Three tris-heteroleptic mononuclear Ru(II) complexes with dual fluorescence and phosphorescence-[Ru(dpma)(bpy)(phen)] ²⁺ ( 1 ²⁺ ), [Ru(dpma)(bpy)(dppz)] ²⁺ ( 2 ²⁺ ), and [Ru(dpma)(phen)(dppz)] ²⁺ ( 3 ²⁺ )-have been designed and used as ratiometric light-response probes for DNA, where dpma is di(pyrid-2-yl)(methyl)-amine, bpy is 2,2'-bipyridine, phen is 1,10-phenanthroline, and dppz is dipyridophenazine, respectively. Single crystals of complex 2 (PF ₆ ) ₂ have been obtained and studied by X-ray analysis. The interactions of these complexes with different DNAs are investigated by means of spectroscopic methods, viscosity measurements, and molecular modeling. In the presence of calf thymus DNA, complexes 2 (PF ₆ ) ₂ and 3 (PF ₆ ) ₂ show the emergence of a new lower-energy phosphorescence emission band; meanwhile, the higher-energy fluorescence emission band is essentially unchanged, functioning as an intrinsic internal reference. These two complexes exhibit stronger preference for calf thymus DNA over single-strand DNA (d(A) ₁₆ and d(C) ₁₆ ).
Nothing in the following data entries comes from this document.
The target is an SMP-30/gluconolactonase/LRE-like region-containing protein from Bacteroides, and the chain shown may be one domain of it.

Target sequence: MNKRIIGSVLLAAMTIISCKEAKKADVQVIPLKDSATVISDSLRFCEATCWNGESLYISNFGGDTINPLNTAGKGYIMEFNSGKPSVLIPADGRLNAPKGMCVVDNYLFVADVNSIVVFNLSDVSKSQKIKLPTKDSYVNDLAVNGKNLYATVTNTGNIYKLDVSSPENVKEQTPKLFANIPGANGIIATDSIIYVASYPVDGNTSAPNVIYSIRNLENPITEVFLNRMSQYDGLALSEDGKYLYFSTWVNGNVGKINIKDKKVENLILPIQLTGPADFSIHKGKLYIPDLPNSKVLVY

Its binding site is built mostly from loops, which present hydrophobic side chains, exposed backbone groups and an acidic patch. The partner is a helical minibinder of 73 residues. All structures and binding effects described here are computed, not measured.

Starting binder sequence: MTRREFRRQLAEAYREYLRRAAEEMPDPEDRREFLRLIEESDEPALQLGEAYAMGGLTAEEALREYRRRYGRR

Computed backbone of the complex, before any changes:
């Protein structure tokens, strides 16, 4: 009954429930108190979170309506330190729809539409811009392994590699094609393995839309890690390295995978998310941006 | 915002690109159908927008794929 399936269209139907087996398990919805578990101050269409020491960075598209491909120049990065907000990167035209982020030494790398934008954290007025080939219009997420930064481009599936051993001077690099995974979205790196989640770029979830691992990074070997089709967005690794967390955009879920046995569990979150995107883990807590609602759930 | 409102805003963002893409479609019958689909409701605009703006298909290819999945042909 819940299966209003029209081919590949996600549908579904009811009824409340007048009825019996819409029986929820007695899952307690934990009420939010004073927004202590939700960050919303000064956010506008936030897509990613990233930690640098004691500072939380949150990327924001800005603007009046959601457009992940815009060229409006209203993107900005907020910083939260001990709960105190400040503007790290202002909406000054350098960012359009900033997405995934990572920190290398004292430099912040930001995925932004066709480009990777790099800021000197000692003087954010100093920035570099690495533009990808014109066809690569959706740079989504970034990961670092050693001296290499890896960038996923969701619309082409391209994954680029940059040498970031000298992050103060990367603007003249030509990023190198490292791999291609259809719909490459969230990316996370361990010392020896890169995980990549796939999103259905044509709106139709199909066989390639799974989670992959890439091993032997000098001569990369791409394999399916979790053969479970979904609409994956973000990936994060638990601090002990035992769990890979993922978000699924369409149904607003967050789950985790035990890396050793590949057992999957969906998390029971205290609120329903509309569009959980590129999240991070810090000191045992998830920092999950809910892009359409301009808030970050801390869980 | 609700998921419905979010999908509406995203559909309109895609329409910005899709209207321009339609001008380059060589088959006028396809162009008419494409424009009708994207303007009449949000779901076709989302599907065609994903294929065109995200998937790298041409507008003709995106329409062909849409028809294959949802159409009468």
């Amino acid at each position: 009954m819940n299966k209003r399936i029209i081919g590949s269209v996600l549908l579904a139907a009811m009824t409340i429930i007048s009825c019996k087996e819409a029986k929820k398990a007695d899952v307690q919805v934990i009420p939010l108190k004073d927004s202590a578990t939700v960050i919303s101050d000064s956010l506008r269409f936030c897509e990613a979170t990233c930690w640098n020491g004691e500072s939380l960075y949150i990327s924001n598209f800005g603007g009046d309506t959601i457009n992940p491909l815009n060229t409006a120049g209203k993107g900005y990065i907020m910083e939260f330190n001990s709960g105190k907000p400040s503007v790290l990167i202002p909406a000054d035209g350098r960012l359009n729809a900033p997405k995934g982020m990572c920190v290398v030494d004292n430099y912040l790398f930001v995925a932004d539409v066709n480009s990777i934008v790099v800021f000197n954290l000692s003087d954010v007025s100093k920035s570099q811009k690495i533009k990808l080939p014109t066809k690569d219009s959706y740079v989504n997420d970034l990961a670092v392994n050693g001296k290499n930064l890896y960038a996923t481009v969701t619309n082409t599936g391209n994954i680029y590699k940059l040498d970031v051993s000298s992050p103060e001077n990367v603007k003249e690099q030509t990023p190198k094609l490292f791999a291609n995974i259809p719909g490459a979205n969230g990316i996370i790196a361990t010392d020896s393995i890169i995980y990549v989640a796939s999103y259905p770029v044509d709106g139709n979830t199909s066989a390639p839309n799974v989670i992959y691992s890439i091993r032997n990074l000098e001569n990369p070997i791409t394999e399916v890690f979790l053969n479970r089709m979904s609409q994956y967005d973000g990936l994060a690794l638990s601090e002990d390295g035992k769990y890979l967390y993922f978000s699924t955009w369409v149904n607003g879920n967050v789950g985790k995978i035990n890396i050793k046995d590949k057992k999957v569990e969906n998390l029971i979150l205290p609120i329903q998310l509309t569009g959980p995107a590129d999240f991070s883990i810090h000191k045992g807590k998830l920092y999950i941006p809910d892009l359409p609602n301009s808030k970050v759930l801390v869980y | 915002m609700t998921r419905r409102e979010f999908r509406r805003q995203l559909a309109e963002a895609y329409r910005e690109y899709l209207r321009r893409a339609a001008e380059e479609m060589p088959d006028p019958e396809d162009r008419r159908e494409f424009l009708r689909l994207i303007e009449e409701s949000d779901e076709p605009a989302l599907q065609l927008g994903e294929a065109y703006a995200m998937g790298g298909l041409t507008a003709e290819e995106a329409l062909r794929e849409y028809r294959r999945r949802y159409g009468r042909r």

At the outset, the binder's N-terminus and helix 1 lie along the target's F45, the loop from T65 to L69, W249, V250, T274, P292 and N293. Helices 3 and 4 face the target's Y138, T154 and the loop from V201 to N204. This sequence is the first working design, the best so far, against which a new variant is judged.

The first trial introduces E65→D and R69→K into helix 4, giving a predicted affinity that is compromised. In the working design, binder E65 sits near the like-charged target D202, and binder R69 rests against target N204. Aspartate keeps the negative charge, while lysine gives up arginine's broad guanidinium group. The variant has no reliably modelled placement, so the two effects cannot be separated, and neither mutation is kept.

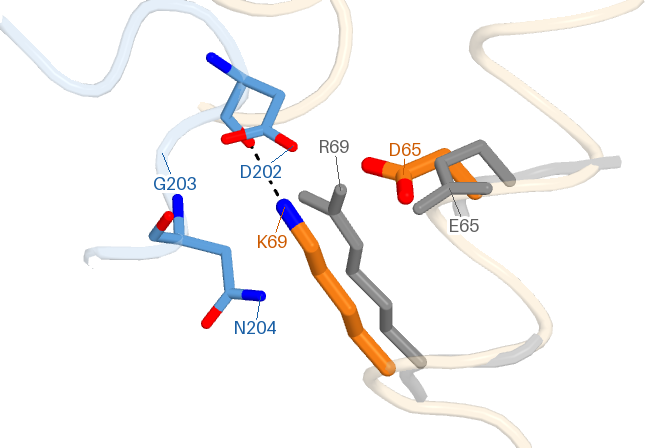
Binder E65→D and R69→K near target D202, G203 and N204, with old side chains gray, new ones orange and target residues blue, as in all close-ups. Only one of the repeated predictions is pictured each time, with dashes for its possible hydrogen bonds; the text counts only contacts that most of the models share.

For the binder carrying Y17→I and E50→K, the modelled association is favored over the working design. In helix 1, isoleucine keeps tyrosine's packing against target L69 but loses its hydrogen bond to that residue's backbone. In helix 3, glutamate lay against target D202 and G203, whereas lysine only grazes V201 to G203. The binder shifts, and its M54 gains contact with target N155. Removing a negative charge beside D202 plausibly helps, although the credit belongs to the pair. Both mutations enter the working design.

In contrast, no binding interaction between 1 (PF ₆ ) ₂ and calf thymus DNA is observed. The intrinsic binding constants ( K _b ) of 2 (PF ₆ ) ₂ and 3 (PF ₆ ) ₂ with calf thymus DNA are determined to be (1.4 ± 0.4) × 10 ⁵ and (9.5 ± 0.15) × 10 ⁴ M ^-1 , respectively. In addition, these spectroscopic results are compared with those of the prototype complex [Ru(bpy) ₂ (dppz)] ²⁺ ( 4 ²⁺ ), and density functional theory and time-dependent density functional theory calculations are employed to elucidate these experimental findings.